[Dataset records]

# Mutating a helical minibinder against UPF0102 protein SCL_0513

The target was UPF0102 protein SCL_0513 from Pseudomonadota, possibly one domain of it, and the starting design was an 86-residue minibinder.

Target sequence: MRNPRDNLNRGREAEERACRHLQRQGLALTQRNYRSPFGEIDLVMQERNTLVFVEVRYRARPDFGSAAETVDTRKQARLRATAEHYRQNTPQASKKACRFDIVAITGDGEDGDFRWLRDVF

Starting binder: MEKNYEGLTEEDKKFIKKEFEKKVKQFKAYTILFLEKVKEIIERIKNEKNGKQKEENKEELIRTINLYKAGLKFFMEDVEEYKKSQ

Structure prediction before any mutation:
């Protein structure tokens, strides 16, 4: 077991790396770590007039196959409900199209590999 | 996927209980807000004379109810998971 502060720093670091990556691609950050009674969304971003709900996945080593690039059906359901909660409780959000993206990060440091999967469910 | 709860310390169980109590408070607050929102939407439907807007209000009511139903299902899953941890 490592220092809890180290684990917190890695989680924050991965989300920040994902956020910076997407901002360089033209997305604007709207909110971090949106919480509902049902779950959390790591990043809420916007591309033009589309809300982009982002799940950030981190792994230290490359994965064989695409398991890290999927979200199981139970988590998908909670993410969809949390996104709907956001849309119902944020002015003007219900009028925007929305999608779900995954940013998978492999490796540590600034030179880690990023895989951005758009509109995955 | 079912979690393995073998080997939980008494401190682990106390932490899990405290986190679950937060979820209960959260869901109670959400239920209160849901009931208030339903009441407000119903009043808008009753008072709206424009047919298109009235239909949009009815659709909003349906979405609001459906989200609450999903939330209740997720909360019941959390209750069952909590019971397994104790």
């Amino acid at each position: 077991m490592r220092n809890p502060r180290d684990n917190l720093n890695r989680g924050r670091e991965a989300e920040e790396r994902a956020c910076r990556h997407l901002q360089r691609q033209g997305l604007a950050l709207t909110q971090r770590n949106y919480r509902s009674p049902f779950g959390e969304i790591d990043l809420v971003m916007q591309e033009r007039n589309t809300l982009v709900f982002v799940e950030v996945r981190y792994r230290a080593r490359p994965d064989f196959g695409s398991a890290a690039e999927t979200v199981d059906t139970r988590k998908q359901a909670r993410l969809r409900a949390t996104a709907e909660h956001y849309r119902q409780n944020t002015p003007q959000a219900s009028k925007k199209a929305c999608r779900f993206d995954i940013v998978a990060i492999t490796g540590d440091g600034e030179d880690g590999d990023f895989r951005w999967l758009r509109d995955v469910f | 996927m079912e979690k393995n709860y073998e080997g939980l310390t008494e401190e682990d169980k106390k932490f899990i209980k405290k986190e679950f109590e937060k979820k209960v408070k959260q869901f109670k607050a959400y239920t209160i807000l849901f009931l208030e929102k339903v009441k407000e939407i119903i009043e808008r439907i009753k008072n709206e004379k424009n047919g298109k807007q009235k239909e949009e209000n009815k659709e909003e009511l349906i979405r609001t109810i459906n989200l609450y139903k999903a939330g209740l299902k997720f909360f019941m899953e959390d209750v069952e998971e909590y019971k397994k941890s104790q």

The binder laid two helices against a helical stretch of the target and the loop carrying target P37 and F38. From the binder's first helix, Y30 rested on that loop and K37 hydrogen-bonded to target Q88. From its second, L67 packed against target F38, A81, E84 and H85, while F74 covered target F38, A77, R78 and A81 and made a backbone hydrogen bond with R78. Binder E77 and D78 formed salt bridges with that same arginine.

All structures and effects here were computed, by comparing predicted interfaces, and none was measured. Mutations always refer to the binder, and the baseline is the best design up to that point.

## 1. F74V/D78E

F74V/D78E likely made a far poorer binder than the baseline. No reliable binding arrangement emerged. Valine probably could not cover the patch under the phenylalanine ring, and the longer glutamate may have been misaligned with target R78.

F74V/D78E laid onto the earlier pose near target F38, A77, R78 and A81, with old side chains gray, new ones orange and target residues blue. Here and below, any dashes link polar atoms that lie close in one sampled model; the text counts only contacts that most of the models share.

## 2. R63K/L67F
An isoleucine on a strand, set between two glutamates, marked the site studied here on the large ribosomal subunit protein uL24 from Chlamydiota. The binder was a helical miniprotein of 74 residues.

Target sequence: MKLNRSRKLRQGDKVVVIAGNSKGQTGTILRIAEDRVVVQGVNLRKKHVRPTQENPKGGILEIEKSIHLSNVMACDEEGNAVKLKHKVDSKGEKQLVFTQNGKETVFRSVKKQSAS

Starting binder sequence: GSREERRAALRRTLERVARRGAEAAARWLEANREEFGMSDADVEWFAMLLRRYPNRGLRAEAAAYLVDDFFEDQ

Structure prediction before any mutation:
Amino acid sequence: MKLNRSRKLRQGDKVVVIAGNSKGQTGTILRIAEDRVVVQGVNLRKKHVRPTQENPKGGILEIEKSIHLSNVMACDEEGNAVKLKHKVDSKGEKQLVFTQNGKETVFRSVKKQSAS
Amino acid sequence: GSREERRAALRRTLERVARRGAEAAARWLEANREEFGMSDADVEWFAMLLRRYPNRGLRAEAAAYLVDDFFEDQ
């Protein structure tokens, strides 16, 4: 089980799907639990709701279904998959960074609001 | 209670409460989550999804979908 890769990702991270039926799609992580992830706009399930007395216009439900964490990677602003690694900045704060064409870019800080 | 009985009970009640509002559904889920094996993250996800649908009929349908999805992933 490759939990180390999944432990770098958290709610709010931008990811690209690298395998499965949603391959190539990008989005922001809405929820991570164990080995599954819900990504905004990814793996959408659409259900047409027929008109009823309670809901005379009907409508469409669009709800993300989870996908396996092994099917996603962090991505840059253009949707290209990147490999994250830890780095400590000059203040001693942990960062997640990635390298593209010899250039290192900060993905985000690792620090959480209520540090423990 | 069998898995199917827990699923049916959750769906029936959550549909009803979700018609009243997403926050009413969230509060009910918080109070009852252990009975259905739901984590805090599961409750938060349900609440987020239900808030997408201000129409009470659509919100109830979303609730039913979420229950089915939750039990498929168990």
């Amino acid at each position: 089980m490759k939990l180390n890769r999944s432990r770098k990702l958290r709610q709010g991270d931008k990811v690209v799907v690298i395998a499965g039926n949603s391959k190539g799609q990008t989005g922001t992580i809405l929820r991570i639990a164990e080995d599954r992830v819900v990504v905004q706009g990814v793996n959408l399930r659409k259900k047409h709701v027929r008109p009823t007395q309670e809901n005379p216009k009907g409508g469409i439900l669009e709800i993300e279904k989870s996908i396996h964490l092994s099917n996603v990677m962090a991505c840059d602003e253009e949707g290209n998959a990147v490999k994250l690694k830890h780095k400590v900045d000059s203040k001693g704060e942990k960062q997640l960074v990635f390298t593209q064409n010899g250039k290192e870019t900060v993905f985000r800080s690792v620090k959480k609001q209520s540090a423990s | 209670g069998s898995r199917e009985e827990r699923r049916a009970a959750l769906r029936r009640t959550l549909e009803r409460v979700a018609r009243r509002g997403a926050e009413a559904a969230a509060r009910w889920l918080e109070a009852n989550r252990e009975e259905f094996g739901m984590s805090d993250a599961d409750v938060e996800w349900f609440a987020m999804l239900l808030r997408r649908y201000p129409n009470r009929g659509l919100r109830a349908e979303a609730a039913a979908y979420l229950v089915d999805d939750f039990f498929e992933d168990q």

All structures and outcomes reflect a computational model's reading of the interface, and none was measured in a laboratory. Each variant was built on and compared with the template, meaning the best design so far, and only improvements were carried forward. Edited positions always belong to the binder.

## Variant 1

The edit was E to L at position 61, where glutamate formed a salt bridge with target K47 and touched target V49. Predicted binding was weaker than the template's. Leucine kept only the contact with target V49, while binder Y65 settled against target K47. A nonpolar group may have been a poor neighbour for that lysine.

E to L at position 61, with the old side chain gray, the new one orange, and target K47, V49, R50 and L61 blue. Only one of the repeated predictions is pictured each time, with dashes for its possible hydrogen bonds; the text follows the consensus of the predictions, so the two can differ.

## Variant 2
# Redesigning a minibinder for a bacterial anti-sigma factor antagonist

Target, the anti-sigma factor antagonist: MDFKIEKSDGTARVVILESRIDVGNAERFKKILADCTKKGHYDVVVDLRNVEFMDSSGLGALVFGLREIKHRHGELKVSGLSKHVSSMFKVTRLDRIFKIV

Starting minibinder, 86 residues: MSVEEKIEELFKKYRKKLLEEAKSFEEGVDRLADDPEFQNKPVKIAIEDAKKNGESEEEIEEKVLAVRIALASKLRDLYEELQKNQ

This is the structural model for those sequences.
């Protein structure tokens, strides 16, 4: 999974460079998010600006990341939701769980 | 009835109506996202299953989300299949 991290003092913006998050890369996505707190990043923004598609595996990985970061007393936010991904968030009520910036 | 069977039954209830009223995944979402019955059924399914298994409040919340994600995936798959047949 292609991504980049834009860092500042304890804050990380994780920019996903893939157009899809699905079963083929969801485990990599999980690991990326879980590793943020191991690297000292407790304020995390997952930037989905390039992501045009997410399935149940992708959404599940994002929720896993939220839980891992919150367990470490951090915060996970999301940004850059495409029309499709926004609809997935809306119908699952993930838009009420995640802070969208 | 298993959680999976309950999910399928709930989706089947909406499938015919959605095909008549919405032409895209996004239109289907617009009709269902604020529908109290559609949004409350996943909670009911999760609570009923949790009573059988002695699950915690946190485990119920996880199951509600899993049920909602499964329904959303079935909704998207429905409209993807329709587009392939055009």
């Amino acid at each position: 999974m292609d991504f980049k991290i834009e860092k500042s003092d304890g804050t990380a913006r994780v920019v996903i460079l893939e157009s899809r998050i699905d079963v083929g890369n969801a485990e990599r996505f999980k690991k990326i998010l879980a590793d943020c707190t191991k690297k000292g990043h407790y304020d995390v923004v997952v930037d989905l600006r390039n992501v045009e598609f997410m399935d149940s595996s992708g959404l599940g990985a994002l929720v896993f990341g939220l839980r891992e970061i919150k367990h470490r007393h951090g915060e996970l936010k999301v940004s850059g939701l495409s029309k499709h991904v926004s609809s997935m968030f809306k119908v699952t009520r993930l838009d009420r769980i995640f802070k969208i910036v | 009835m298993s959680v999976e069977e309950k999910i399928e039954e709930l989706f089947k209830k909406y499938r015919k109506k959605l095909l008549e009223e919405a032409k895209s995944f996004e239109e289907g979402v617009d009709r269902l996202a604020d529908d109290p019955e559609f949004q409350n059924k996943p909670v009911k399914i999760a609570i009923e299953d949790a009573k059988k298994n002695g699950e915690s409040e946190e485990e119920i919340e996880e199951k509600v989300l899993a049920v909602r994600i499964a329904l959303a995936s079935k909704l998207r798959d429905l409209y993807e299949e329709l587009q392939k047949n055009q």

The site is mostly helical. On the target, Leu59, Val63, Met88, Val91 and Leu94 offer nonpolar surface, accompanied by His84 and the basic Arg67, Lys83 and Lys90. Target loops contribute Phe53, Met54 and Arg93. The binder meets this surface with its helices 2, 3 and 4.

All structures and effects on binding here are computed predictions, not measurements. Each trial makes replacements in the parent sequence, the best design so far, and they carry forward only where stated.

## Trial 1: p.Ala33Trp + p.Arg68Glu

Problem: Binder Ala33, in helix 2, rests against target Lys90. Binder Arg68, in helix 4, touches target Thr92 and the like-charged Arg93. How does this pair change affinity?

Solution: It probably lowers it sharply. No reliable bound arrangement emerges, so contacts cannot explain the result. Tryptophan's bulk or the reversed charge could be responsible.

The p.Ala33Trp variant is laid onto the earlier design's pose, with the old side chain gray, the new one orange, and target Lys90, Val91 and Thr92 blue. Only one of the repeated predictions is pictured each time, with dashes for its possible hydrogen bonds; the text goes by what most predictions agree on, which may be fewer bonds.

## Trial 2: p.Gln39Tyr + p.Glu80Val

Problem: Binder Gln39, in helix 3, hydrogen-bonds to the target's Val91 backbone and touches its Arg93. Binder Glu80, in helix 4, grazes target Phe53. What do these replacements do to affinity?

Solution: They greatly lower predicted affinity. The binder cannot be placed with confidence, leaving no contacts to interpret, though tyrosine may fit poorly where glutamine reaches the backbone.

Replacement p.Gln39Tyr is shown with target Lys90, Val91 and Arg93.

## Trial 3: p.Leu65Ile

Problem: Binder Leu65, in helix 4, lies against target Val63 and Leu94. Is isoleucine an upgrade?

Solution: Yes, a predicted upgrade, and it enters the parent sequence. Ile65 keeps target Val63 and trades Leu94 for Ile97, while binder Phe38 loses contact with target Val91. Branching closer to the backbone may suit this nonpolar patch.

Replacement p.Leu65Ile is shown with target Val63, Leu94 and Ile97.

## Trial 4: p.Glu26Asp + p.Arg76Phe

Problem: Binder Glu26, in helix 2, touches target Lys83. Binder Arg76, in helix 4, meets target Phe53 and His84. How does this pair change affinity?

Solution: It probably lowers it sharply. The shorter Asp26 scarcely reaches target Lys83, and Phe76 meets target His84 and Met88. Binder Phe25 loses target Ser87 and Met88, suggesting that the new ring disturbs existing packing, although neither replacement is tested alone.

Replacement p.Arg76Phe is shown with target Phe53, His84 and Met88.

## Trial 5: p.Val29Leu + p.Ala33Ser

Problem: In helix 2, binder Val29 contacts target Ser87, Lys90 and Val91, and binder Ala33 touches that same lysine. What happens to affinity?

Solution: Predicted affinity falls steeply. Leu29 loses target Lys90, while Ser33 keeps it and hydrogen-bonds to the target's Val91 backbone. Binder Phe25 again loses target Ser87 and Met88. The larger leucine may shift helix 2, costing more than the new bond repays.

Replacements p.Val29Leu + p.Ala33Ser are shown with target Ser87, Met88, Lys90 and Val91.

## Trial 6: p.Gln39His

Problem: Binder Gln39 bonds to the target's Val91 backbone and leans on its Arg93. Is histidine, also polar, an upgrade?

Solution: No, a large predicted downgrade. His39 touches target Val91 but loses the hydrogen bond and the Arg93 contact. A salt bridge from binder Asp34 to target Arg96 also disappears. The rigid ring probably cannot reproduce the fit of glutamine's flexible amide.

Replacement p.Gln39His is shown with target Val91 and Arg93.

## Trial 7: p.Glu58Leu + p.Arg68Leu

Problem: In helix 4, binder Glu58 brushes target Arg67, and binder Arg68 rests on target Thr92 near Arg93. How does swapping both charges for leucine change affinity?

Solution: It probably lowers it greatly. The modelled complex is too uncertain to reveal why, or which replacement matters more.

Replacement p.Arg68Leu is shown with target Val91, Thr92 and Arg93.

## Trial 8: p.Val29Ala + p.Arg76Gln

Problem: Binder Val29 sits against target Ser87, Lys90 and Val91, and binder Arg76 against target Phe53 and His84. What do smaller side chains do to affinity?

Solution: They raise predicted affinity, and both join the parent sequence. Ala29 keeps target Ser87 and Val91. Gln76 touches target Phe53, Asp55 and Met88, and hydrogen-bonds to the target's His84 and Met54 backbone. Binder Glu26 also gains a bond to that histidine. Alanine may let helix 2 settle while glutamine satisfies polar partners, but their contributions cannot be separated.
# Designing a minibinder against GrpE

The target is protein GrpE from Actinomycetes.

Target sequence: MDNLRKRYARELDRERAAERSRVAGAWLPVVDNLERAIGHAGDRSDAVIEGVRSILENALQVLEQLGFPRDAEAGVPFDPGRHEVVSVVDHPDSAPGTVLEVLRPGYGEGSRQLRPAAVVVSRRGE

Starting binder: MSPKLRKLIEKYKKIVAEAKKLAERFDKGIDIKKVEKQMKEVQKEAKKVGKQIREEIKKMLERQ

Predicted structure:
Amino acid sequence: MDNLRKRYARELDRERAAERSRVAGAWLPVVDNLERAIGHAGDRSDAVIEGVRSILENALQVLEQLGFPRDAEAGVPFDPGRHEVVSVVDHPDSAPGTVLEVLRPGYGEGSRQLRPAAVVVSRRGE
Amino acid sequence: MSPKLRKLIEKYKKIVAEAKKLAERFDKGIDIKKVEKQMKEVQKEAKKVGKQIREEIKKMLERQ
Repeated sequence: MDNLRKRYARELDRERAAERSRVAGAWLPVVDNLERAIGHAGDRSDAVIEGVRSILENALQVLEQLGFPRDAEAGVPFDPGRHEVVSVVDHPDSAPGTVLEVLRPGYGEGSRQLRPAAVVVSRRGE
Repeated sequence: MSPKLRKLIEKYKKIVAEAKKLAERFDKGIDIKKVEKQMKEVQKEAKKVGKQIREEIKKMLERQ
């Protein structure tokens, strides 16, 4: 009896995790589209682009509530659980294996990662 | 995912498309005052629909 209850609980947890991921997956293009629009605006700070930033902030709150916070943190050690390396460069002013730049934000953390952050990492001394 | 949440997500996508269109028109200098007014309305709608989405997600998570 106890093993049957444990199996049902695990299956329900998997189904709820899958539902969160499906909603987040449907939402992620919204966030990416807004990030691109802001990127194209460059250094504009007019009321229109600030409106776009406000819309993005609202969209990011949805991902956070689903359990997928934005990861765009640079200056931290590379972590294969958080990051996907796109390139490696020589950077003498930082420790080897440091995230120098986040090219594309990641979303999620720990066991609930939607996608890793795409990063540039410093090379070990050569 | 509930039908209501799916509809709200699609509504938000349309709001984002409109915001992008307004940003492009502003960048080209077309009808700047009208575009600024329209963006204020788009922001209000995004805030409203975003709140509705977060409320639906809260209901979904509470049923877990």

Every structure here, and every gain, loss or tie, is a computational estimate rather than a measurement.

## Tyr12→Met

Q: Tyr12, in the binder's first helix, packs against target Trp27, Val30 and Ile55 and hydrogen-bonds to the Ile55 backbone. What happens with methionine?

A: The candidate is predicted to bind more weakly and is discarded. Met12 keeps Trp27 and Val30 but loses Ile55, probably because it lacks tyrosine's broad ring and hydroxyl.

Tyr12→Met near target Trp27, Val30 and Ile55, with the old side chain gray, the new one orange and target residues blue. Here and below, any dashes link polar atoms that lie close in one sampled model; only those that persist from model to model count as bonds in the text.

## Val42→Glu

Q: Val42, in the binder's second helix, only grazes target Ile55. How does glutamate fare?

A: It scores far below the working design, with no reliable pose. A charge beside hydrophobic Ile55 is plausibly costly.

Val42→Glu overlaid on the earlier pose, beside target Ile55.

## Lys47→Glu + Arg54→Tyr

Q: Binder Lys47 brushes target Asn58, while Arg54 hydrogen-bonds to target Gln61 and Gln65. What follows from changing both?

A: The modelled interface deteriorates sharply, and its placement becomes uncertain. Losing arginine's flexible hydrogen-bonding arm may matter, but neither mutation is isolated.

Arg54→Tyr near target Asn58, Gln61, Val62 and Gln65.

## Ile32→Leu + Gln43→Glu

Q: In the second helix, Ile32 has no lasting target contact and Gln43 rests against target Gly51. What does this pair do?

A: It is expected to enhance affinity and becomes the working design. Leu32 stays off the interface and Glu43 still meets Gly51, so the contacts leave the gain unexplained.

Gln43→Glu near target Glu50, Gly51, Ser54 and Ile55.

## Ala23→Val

WHAT THE TASK ASKS: For this exercise, please output exactly the lines above starting at the line with "A: It scores" and ending at the line with "## Ile32→Leu + Gln43→Glu", ends included.

TASK RESULT:
A: It scores far below the working design, with no reliable pose. A charge beside hydrophobic Ile55 is plausibly costly.

Val42→Glu overlaid on the earlier pose, beside target Ile55.

## Lys47→Glu + Arg54→Tyr

Q: Binder Lys47 brushes target Asn58, while Arg54 hydrogen-bonds to target Gln61 and Gln65. What follows from changing both?

A: The modelled interface deteriorates sharply, and its placement becomes uncertain. Losing arginine's flexible hydrogen-bonding arm may matter, but neither mutation is isolated.

Arg54→Tyr near target Asn58, Gln61, Val62 and Gln65.

## Ile32→Leu + Gln43→Glu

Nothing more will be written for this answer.